I am always surprised when I’m talking with someone and they don’t know that Taproot has been a full-time endeavor for me for a little over a year now. But I shouldn’t be surprised. Though Taproot has grown significantly over the last few years and reaches more Edmontonians than ever, I haven’t written much about my working situation. My last update here was an embarrassingly long time ago in January 2017. So let me address that!
Taproot was still very much a side project throughout 2017 and into early 2018, though we did continue to take small steps forward. Karen Unland and I officially incorporated the business in 2017, for instance. For the most part we continued with our original membership-based model and we did publish a number of high-quality, original stories that explored questions posed by our members. We also built an award-winning microsite for the municipal election that fall.

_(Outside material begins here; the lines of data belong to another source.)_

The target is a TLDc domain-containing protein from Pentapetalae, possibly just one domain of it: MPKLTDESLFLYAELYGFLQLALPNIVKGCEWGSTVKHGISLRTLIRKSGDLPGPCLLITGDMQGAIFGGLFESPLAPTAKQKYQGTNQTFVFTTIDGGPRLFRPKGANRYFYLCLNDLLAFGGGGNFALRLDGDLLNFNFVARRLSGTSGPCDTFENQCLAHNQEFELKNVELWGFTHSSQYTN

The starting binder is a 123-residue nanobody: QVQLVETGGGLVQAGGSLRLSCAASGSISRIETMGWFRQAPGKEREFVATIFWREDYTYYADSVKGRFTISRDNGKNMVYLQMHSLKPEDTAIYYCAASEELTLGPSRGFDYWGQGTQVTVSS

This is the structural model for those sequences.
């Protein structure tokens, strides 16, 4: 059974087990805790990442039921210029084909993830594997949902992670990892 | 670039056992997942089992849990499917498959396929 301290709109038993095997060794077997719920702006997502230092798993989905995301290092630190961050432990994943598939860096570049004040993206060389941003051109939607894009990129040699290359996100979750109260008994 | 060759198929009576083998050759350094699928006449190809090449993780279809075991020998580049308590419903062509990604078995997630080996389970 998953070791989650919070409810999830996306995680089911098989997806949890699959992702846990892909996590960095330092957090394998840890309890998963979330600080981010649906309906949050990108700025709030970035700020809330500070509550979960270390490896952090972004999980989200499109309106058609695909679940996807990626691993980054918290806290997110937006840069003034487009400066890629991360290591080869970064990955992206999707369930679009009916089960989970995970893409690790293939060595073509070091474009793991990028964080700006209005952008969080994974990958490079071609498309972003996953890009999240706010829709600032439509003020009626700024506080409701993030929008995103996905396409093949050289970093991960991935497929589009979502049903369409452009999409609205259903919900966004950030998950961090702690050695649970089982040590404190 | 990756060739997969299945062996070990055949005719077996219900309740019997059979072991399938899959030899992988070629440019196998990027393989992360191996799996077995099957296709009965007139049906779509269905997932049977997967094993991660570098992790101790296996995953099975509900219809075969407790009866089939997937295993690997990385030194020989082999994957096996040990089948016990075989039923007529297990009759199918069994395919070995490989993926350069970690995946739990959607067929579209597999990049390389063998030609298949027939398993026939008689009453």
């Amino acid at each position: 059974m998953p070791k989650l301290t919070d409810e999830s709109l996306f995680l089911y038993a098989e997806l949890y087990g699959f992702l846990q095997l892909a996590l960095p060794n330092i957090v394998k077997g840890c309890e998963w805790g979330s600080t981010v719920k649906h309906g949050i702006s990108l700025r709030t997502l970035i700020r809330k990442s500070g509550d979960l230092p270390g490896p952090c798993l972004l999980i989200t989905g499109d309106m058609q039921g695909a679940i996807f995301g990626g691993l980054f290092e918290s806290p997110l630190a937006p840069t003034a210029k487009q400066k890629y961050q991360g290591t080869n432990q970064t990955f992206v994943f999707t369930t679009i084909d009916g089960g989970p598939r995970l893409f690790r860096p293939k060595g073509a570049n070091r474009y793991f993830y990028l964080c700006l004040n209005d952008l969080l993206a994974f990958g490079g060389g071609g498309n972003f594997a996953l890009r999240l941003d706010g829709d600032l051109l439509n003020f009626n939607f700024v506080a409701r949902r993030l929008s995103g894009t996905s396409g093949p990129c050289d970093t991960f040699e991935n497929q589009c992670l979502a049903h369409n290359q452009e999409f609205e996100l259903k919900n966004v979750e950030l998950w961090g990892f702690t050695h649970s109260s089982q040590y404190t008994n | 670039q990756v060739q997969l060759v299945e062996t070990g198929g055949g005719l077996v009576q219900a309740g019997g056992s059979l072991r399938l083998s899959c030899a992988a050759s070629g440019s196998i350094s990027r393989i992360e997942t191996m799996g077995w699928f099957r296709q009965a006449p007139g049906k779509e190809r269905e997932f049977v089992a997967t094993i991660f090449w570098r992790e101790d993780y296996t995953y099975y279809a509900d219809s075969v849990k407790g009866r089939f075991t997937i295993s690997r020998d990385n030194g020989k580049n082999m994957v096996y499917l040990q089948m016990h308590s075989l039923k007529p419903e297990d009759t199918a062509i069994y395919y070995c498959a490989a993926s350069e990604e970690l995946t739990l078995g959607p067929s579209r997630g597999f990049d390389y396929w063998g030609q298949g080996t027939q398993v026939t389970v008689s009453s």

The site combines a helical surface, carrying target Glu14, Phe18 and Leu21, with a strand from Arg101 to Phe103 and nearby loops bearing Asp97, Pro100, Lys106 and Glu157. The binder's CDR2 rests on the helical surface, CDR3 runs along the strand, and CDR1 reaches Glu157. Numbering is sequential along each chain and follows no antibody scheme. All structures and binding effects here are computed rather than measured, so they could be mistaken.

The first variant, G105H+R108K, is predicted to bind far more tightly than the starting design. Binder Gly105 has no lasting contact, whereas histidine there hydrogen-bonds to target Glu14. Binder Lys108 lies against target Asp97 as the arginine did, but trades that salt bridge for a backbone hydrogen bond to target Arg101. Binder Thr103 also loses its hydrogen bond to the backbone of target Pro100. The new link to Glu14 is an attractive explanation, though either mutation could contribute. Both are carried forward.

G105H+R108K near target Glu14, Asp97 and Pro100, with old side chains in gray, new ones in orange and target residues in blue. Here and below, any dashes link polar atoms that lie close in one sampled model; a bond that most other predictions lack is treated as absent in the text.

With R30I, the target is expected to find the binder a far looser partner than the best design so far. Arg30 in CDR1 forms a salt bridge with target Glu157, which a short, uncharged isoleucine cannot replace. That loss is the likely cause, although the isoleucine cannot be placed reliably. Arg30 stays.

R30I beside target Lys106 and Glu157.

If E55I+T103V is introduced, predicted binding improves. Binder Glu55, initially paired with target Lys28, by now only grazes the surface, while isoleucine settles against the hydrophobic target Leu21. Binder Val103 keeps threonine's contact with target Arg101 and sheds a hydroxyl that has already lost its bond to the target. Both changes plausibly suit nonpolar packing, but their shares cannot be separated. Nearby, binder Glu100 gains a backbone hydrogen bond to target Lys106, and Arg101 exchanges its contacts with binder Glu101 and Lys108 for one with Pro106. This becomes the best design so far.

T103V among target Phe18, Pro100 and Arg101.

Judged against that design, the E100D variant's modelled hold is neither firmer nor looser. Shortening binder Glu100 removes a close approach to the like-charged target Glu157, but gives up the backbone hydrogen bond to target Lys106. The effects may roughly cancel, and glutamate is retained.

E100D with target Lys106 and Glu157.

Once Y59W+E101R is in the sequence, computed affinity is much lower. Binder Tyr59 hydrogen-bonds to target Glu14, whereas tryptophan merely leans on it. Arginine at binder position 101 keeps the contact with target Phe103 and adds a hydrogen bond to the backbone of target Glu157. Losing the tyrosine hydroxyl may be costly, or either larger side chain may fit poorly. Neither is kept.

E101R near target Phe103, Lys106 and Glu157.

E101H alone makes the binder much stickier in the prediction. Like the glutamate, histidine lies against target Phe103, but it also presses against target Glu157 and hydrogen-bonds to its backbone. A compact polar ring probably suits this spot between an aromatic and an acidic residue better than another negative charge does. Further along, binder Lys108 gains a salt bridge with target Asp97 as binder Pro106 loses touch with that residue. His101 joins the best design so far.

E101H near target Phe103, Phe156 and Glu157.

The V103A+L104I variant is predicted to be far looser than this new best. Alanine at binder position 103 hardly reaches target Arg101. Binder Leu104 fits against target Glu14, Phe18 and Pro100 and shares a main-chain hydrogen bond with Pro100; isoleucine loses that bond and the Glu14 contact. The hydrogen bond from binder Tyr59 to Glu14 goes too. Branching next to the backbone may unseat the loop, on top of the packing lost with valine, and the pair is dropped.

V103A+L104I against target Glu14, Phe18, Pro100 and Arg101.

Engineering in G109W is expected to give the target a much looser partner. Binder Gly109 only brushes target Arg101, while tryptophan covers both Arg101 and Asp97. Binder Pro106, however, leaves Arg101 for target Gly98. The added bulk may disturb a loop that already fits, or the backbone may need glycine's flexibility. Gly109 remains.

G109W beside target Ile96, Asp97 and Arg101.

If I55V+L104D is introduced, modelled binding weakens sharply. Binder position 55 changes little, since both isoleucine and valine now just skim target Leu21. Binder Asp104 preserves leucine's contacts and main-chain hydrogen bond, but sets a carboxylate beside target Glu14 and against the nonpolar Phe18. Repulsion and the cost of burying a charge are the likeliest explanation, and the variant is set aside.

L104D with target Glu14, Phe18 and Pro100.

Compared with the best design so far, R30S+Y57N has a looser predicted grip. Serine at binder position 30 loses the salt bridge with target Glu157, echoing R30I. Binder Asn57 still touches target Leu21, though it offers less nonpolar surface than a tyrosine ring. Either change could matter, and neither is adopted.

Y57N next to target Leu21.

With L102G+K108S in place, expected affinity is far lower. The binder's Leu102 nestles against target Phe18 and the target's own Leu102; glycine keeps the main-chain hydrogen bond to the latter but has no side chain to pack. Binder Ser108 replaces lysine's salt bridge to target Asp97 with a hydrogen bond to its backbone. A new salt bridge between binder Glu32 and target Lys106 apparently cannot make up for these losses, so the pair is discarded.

In early 2018 we made a short-lived foray into chatbots which we thought might mesh well with our curiosity-driven approach. It didn’t work out (though I still think the idea has merit and could work some day). One of the key things we learned during that time was the importance of "priming the pump" for curiosity. So in mid-2018 we launched our first official roundup, the Tech Roundup. It was inspired by the Edmonton Notes and Media Monday posts I have been posting here for years, and immediately it found an audience, which was certainly encouraging. We added a few others in the months that followed and developed a second revenue stream by offering sponsorship inside the roundups. We also launched our first podcast, Speaking Municipally, that summer after Troy Pavlek approached me with the idea.
Looking back, 2018 was a defining year for me. My daughter Emily was born (she just turned two!), my longtime day job ended, and I made Taproot my full-time focus. I also stepped away from most volunteer commitments and became more hesitant to say yes to things (well, I tried).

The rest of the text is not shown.